The S&P 500 declined 0.4% to 1,656.78 at 4 p.m. in New York, erasing an earlier gain of as much as 0.4%. The Dow Jones Industrial Average lost 64.05 points, or 0.4%, to 15,946.46.
“If there’s going to be turmoil and then if there’s going to be some retaliation and affect U.S. assets, people get a little scared,” Frank Ingarra, head trader at Greenwich, Connecticut-based NorthCoast Asset Management LLC, said in a phone interview for Bloomberg. “It’s a bit of a pullback so people are probably taking some risk off the table.”
Stocks rebounded last week after a data showing a decline in sales of new homes eased concern that the Federal Reserve would reduce stimulus efforts next month. Officials have been weighing whether the economy is strong enough to implement a reduction in stimulus, which has boosted the S&P 500 up as much as 153 percent from its March 2009 low.

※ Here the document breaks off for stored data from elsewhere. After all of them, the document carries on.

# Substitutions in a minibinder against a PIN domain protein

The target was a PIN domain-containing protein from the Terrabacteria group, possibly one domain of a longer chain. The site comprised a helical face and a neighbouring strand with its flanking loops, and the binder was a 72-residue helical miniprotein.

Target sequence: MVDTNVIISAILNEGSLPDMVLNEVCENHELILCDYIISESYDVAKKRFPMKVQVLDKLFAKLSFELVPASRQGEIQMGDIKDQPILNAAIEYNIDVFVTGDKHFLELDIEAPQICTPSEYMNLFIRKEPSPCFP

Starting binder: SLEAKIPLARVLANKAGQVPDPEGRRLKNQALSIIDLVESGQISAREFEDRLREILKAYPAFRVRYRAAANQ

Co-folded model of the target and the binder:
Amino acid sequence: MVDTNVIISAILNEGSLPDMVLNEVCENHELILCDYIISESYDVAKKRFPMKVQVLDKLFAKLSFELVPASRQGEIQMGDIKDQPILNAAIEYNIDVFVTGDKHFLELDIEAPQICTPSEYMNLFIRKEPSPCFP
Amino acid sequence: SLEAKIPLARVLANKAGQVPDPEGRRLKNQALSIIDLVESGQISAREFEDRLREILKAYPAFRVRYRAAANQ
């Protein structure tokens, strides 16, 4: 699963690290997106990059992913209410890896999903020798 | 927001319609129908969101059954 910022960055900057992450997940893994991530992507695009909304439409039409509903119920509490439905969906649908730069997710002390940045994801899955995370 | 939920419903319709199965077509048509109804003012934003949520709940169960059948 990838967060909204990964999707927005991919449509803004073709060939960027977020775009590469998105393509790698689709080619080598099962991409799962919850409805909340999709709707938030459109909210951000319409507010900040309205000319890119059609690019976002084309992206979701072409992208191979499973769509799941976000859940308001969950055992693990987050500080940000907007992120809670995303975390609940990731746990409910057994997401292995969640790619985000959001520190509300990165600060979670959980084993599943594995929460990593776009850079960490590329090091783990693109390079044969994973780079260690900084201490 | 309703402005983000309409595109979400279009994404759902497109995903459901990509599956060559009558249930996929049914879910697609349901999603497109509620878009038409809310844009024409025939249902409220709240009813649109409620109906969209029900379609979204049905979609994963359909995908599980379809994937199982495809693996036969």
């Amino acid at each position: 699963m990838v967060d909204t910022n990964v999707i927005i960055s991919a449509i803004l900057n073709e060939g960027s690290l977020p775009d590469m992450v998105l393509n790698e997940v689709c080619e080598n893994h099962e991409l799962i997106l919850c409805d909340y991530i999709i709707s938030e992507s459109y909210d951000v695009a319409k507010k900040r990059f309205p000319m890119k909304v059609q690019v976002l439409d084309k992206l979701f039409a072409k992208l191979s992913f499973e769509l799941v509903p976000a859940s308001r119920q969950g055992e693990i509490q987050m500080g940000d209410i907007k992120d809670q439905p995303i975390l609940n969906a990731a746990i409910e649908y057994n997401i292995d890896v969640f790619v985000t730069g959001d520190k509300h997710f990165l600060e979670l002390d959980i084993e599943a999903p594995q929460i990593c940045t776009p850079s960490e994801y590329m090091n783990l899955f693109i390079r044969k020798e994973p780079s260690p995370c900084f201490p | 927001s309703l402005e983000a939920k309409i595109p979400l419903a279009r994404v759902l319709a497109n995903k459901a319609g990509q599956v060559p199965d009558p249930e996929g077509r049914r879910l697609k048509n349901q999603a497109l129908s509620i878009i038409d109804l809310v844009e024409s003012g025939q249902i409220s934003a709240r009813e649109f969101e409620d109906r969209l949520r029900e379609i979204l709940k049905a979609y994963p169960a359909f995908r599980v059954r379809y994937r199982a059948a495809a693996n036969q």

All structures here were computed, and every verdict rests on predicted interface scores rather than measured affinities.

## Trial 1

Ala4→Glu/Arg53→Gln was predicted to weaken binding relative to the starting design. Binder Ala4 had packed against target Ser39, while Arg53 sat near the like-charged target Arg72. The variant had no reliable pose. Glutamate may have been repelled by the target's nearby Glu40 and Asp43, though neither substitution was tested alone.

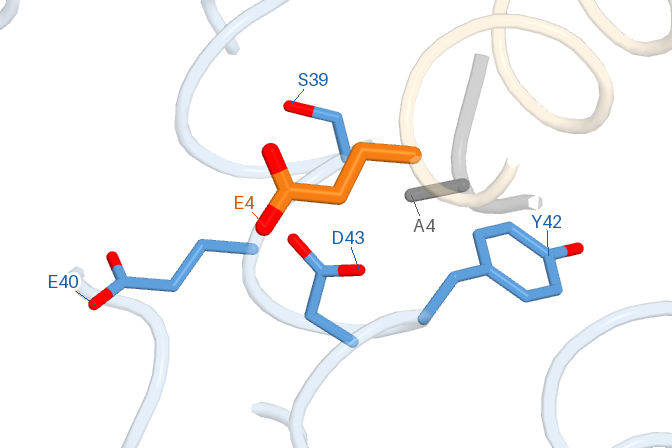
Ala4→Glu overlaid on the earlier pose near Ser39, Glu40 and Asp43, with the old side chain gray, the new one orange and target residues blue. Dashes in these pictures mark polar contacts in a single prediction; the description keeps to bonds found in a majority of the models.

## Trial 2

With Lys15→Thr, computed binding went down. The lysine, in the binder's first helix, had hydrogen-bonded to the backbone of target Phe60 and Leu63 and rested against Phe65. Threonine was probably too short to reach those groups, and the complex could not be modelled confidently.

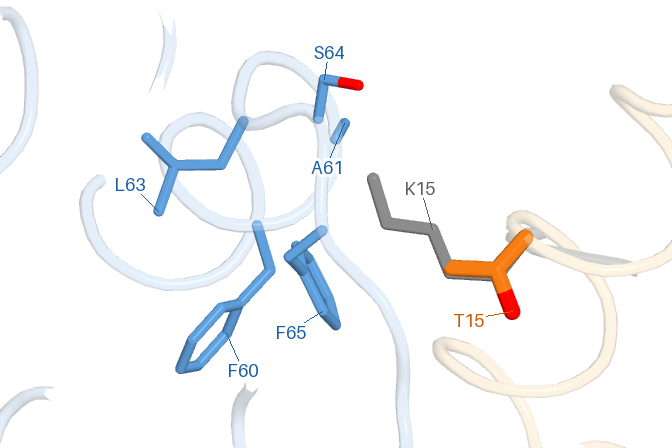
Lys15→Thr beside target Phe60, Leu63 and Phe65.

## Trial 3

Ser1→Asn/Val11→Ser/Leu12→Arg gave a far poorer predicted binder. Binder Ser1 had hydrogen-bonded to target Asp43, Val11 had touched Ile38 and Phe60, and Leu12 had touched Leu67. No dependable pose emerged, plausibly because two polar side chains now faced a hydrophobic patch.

Archer-Daniels-Midland slumped 4.9% to $34.50, while Kraft Foods Group Inc. declined 1.4% to $52.08, the lowest since May. Temperatures will average as much as 14 degrees Fahrenheit above normal during the next seven days, with little rain expected in the Midwest, T-Storm Weather LLC said in a note to clients today. Rainfall in July and August will be the least since 1936 in Iowa, Illinois and Indiana.
Facebook Inc. rose 2% to $41.34. The market value of the world’s largest social network topped $100 billion at the close for the first time since its initial public offering in May 2012. The stock has more than doubled since falling to a record low of $17.73 in September.
Amgen gained 7.7% to a record $113.75 for the biggest gain in the S&P 500. The pharmaceuticals maker agreed to pay $125 a share for Onyx’s outstanding stock, the companies said in a statement yesterday. Onyx’s Kyprolis, approved last year for a rare blood cancer, may spur more than $3 billion in revenue by 2021, according to analyst estimates compiled by Bloomberg. Onyx jumped 5.6% to $123.49.
Anadarko Petroleum Corp. soared 1.4% to $91.02. The oil explorer said in a statement yesterday it agreed to sell a 10% stake in a Mozambique gas field to ONGC Videsh Ltd., a unit of India’s biggest energy explorer, for $2.64 billion.